Task statement.
What is needed here is each entry reproduced exactly, without its pictures.

----- Dataset excerpts

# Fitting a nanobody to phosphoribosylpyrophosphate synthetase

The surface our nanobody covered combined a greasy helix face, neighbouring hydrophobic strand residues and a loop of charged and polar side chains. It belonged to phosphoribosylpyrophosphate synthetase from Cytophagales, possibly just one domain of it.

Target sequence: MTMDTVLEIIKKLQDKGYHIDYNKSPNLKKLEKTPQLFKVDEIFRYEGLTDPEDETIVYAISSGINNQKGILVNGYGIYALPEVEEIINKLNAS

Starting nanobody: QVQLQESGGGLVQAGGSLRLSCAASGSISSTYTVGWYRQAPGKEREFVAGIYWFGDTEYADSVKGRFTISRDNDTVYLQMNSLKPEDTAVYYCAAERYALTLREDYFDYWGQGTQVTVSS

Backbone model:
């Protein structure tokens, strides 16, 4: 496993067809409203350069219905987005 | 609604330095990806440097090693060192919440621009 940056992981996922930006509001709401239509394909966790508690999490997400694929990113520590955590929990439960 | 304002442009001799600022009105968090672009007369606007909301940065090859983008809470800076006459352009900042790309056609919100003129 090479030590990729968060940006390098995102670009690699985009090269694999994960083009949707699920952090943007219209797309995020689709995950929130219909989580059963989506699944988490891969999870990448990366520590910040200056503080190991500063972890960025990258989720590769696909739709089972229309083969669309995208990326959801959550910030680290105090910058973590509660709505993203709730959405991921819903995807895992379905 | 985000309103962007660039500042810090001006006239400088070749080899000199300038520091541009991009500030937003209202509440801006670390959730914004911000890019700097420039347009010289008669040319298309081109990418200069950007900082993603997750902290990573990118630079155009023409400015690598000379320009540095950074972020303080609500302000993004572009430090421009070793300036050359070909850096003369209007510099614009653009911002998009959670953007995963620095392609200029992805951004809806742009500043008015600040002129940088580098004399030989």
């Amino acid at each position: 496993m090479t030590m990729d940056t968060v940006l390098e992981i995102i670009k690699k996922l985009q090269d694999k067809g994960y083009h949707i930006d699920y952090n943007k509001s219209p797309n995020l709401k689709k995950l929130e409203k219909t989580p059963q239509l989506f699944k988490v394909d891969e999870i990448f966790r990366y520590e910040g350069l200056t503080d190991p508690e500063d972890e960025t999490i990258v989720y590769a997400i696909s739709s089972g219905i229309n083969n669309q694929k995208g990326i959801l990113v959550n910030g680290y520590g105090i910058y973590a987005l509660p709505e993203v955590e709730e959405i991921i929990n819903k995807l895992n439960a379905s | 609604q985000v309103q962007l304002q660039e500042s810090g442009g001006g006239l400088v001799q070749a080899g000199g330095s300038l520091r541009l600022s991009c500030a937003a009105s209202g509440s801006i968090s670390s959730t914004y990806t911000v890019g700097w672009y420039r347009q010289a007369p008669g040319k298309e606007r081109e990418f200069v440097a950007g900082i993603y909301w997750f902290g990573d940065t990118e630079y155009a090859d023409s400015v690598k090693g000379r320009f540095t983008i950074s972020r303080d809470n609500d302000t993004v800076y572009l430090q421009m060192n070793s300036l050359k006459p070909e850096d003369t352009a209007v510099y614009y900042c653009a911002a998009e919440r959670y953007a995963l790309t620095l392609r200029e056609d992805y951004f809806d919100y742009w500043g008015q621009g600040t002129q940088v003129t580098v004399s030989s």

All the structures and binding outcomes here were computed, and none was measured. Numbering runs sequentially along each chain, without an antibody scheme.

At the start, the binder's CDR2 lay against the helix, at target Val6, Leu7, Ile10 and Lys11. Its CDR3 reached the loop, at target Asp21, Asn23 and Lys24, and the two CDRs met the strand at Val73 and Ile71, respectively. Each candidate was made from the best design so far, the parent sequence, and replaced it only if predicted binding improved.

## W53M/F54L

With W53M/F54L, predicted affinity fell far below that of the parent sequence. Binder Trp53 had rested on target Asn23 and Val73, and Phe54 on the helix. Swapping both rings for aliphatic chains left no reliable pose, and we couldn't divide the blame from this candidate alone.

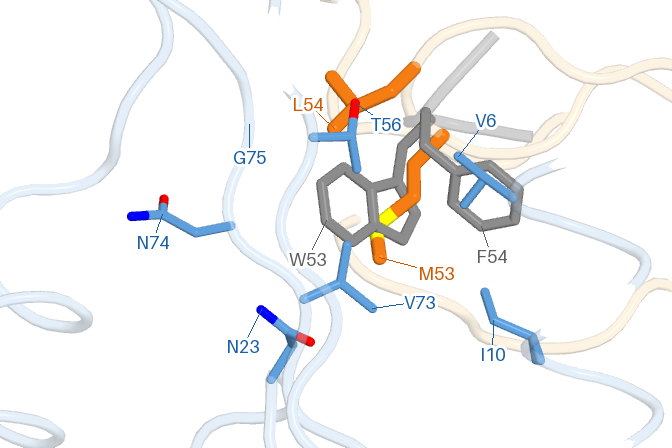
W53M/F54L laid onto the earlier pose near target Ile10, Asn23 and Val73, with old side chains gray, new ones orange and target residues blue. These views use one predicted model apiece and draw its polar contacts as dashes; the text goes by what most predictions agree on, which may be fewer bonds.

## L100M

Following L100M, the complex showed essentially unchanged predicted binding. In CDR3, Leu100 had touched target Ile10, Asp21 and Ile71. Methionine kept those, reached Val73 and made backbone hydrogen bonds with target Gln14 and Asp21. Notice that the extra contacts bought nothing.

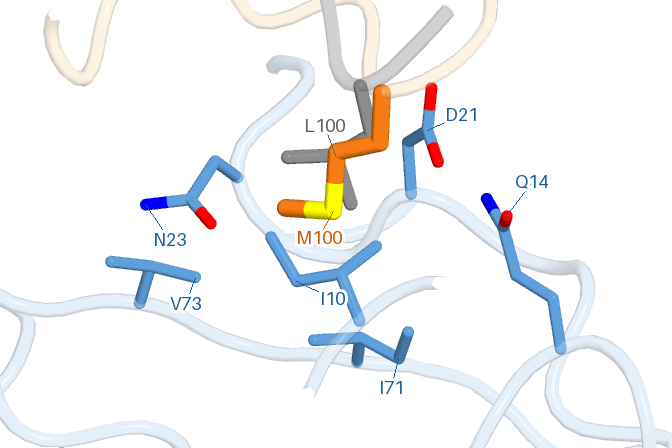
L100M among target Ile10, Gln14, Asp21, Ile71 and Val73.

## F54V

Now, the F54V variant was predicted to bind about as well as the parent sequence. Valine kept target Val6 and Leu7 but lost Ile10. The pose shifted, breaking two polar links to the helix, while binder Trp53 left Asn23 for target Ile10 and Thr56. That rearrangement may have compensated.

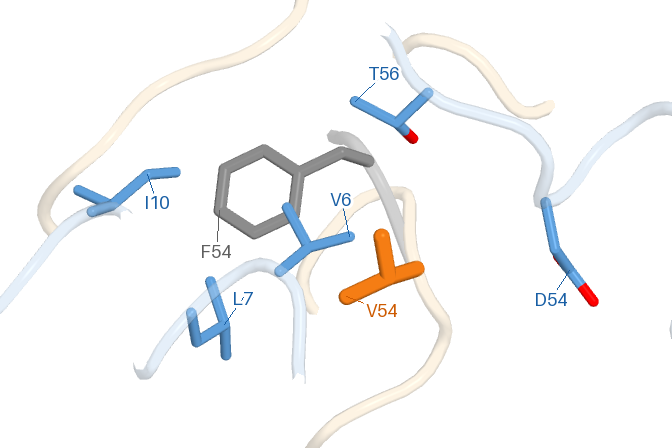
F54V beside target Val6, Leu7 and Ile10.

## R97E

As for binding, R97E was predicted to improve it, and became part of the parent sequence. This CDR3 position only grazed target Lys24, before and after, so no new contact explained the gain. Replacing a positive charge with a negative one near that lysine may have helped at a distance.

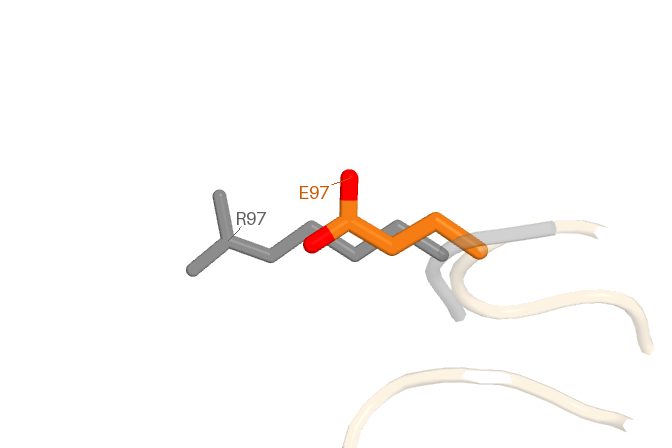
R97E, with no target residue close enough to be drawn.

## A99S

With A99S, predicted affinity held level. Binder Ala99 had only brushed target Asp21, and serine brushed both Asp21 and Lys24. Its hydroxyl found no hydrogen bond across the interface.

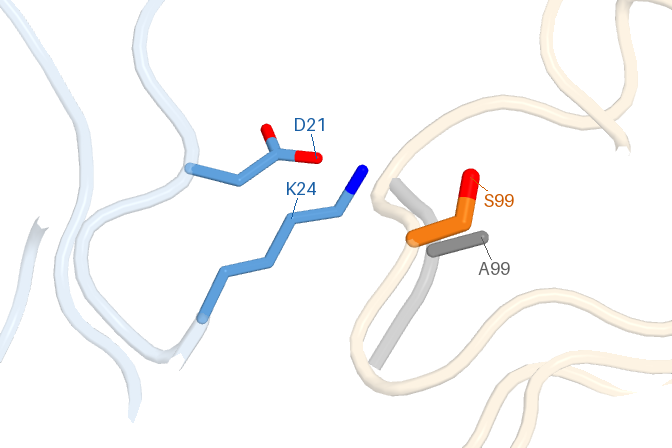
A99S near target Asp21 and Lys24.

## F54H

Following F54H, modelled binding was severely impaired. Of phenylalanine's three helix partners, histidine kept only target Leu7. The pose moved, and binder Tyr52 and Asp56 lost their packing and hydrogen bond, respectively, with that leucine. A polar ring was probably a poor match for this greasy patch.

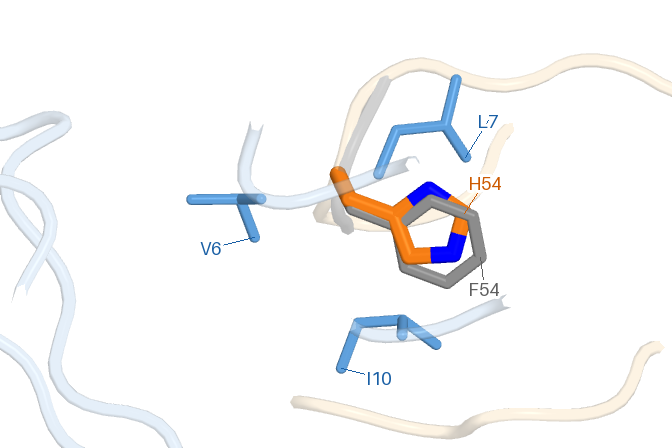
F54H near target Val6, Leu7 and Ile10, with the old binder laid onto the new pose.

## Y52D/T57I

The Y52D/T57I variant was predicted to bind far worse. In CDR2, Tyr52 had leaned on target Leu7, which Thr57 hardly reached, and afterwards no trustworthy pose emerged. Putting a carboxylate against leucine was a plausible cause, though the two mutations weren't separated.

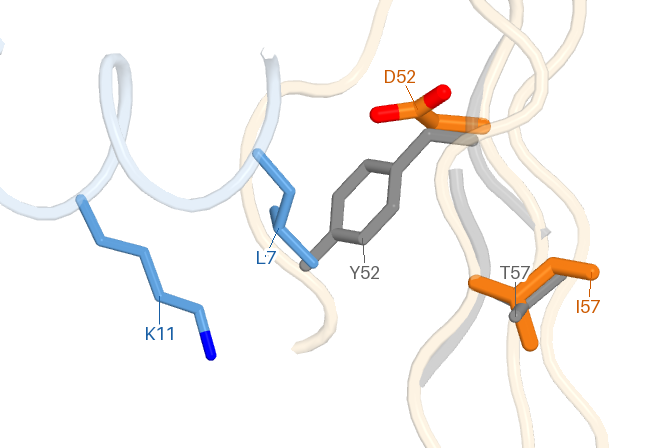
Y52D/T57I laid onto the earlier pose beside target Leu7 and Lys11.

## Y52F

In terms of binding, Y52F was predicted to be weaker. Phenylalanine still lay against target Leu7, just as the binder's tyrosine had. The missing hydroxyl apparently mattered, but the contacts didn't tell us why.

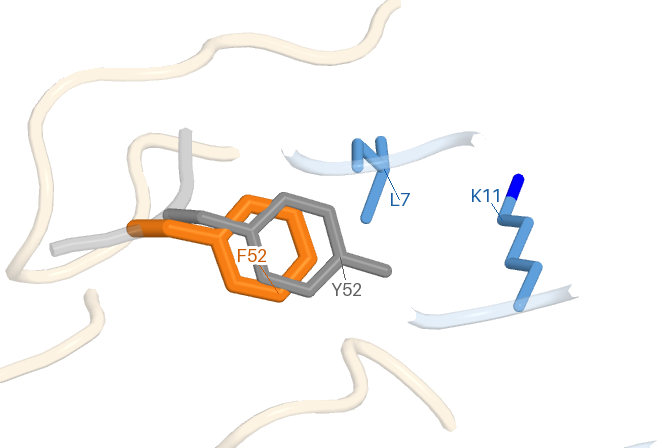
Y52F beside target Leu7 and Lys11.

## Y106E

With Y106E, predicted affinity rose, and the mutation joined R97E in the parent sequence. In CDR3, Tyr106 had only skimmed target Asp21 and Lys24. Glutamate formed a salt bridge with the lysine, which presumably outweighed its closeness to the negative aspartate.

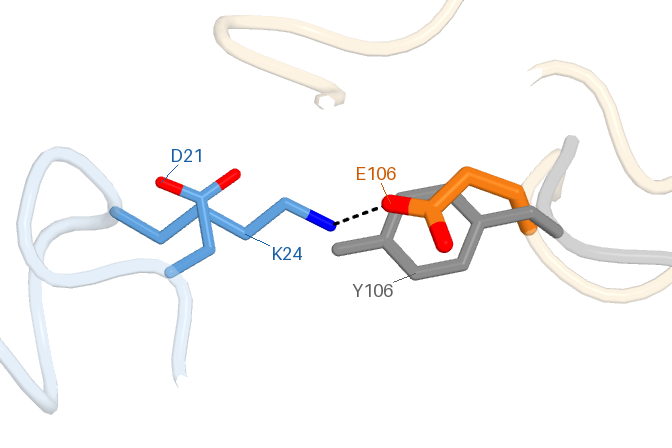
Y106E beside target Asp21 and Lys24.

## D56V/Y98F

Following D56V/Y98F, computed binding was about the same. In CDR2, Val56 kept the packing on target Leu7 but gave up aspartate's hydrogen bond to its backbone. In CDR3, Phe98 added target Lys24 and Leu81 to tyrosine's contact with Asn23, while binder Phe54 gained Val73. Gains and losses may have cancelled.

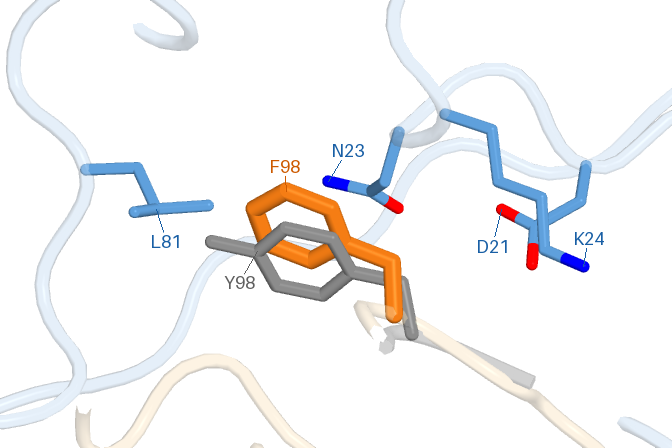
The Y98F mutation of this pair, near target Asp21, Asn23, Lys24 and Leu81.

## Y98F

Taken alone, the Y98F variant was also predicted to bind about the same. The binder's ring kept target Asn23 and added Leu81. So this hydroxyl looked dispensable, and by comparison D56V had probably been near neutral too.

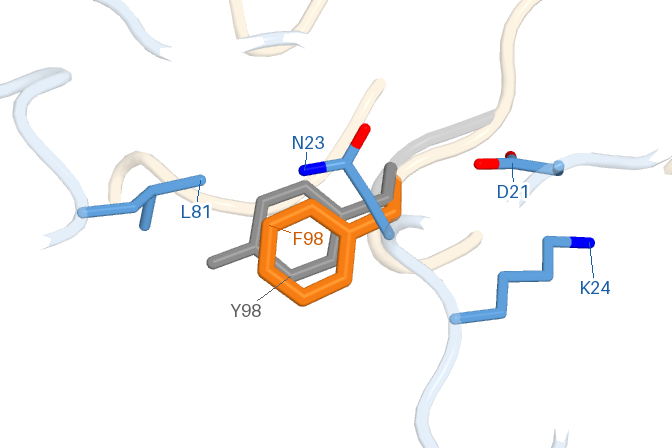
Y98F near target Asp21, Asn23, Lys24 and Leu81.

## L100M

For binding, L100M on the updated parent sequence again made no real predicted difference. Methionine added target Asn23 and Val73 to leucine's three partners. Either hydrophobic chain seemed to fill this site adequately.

----------

Response below.
# Fitting a nanobody to phosphoribosylpyrophosphate synthetase

The surface our nanobody covered combined a greasy helix face, neighbouring hydrophobic strand residues and a loop of charged and polar side chains. It belonged to phosphoribosylpyrophosphate synthetase from Cytophagales, possibly just one domain of it.

Target sequence: MTMDTVLEIIKKLQDKGYHIDYNKSPNLKKLEKTPQLFKVDEIFRYEGLTDPEDETIVYAISSGINNQKGILVNGYGIYALPEVEEIINKLNAS

Starting nanobody: QVQLQESGGGLVQAGGSLRLSCAASGSISSTYTVGWYRQAPGKEREFVAGIYWFGDTEYADSVKGRFTISRDNDTVYLQMNSLKPEDTAVYYCAAERYALTLREDYFDYWGQGTQVTVSS

Backbone model:
């Protein structure tokens, strides 16, 4: 496993067809409203350069219905987005 | 609604330095990806440097090693060192919440621009 940056992981996922930006509001709401239509394909966790508690999490997400694929990113520590955590929990439960 | 304002442009001799600022009105968090672009007369606007909301940065090859983008809470800076006459352009900042790309056609919100003129 090479030590990729968060940006390098995102670009690699985009090269694999994960083009949707699920952090943007219209797309995020689709995950929130219909989580059963989506699944988490891969999870990448990366520590910040200056503080190991500063972890960025990258989720590769696909739709089972229309083969669309995208990326959801959550910030680290105090910058973590509660709505993203709730959405991921819903995807895992379905 | 985000309103962007660039500042810090001006006239400088070749080899000199300038520091541009991009500030937003209202509440801006670390959730914004911000890019700097420039347009010289008669040319298309081109990418200069950007900082993603997750902290990573990118630079155009023409400015690598000379320009540095950074972020303080609500302000993004572009430090421009070793300036050359070909850096003369209007510099614009653009911002998009959670953007995963620095392609200029992805951004809806742009500043008015600040002129940088580098004399030989």
């Amino acid at each position: 496993m090479t030590m990729d940056t968060v940006l390098e992981i995102i670009k690699k996922l985009q090269d694999k067809g994960y083009h949707i930006d699920y952090n943007k509001s219209p797309n995020l709401k689709k995950l929130e409203k219909t989580p059963q239509l989506f699944k988490v394909d891969e999870i990448f966790r990366y520590e910040g350069l200056t503080d190991p508690e500063d972890e960025t999490i990258v989720y590769a997400i696909s739709s089972g219905i229309n083969n669309q694929k995208g990326i959801l990113v959550n910030g680290y520590g105090i910058y973590a987005l509660p709505e993203v955590e709730e959405i991921i929990n819903k995807l895992n439960a379905s | 609604q985000v309103q962007l304002q660039e500042s810090g442009g001006g006239l400088v001799q070749a080899g000199g330095s300038l520091r541009l600022s991009c500030a937003a009105s209202g509440s801006i968090s670390s959730t914004y990806t911000v890019g700097w672009y420039r347009q010289a007369p008669g040319k298309e606007r081109e990418f200069v440097a950007g900082i993603y909301w997750f902290g990573d940065t990118e630079y155009a090859d023409s400015v690598k090693g000379r320009f540095t983008i950074s972020r303080d809470n609500d302000t993004v800076y572009l430090q421009m060192n070793s300036l050359k006459p070909e850096d003369t352009a209007v510099y614009y900042c653009a911002a998009e919440r959670y953007a995963l790309t620095l392609r200029e056609d992805y951004f809806d919100y742009w500043g008015q621009g600040t002129q940088v003129t580098v004399s030989s």

All the structures and binding outcomes here were computed, and none was measured. Numbering runs sequentially along each chain, without an antibody scheme.

At the start, the binder's CDR2 lay against the helix, at target Val6, Leu7, Ile10 and Lys11. Its CDR3 reached the loop, at target Asp21, Asn23 and Lys24, and the two CDRs met the strand at Val73 and Ile71, respectively. Each candidate was made from the best design so far, the parent sequence, and replaced it only if predicted binding improved.

## W53M/F54L

With W53M/F54L, predicted affinity fell far below that of the parent sequence. Binder Trp53 had rested on target Asn23 and Val73, and Phe54 on the helix. Swapping both rings for aliphatic chains left no reliable pose, and we couldn't divide the blame from this candidate alone.

W53M/F54L laid onto the earlier pose near target Ile10, Asn23 and Val73, with old side chains gray, new ones orange and target residues blue. These views use one predicted model apiece and draw its polar contacts as dashes; the text goes by what most predictions agree on, which may be fewer bonds.

## L100M

Following L100M, the complex showed essentially unchanged predicted binding. In CDR3, Leu100 had touched target Ile10, Asp21 and Ile71. Methionine kept those, reached Val73 and made backbone hydrogen bonds with target Gln14 and Asp21. Notice that the extra contacts bought nothing.

L100M among target Ile10, Gln14, Asp21, Ile71 and Val73.

## F54V

Now, the F54V variant was predicted to bind about as well as the parent sequence. Valine kept target Val6 and Leu7 but lost Ile10. The pose shifted, breaking two polar links to the helix, while binder Trp53 left Asn23 for target Ile10 and Thr56. That rearrangement may have compensated.

F54V beside target Val6, Leu7 and Ile10.

## R97E

As for binding, R97E was predicted to improve it, and became part of the parent sequence. This CDR3 position only grazed target Lys24, before and after, so no new contact explained the gain. Replacing a positive charge with a negative one near that lysine may have helped at a distance.

R97E, with no target residue close enough to be drawn.

## A99S

With A99S, predicted affinity held level. Binder Ala99 had only brushed target Asp21, and serine brushed both Asp21 and Lys24. Its hydroxyl found no hydrogen bond across the interface.

A99S near target Asp21 and Lys24.

## F54H

Following F54H, modelled binding was severely impaired. Of phenylalanine's three helix partners, histidine kept only target Leu7. The pose moved, and binder Tyr52 and Asp56 lost their packing and hydrogen bond, respectively, with that leucine. A polar ring was probably a poor match for this greasy patch.

F54H near target Val6, Leu7 and Ile10, with the old binder laid onto the new pose.

## Y52D/T57I

The Y52D/T57I variant was predicted to bind far worse. In CDR2, Tyr52 had leaned on target Leu7, which Thr57 hardly reached, and afterwards no trustworthy pose emerged. Putting a carboxylate against leucine was a plausible cause, though the two mutations weren't separated.

Y52D/T57I laid onto the earlier pose beside target Leu7 and Lys11.

## Y52F

In terms of binding, Y52F was predicted to be weaker. Phenylalanine still lay against target Leu7, just as the binder's tyrosine had. The missing hydroxyl apparently mattered, but the contacts didn't tell us why.

Y52F beside target Leu7 and Lys11.

## Y106E

With Y106E, predicted affinity rose, and the mutation joined R97E in the parent sequence. In CDR3, Tyr106 had only skimmed target Asp21 and Lys24. Glutamate formed a salt bridge with the lysine, which presumably outweighed its closeness to the negative aspartate.

Y106E beside target Asp21 and Lys24.

## D56V/Y98F

Following D56V/Y98F, computed binding was about the same. In CDR2, Val56 kept the packing on target Leu7 but gave up aspartate's hydrogen bond to its backbone. In CDR3, Phe98 added target Lys24 and Leu81 to tyrosine's contact with Asn23, while binder Phe54 gained Val73. Gains and losses may have cancelled.

The Y98F mutation of this pair, near target Asp21, Asn23, Lys24 and Leu81.

## Y98F

Taken alone, the Y98F variant was also predicted to bind about the same. The binder's ring kept target Asn23 and added Leu81. So this hydroxyl looked dispensable, and by comparison D56V had probably been near neutral too.

Y98F near target Asp21, Asn23, Lys24 and Leu81.

## L100M

For binding, L100M on the updated parent sequence again made no real predicted difference. Methionine added target Asn23 and Val73 to leucine's three partners. Either hydrophobic chain seemed to fill this site adequately.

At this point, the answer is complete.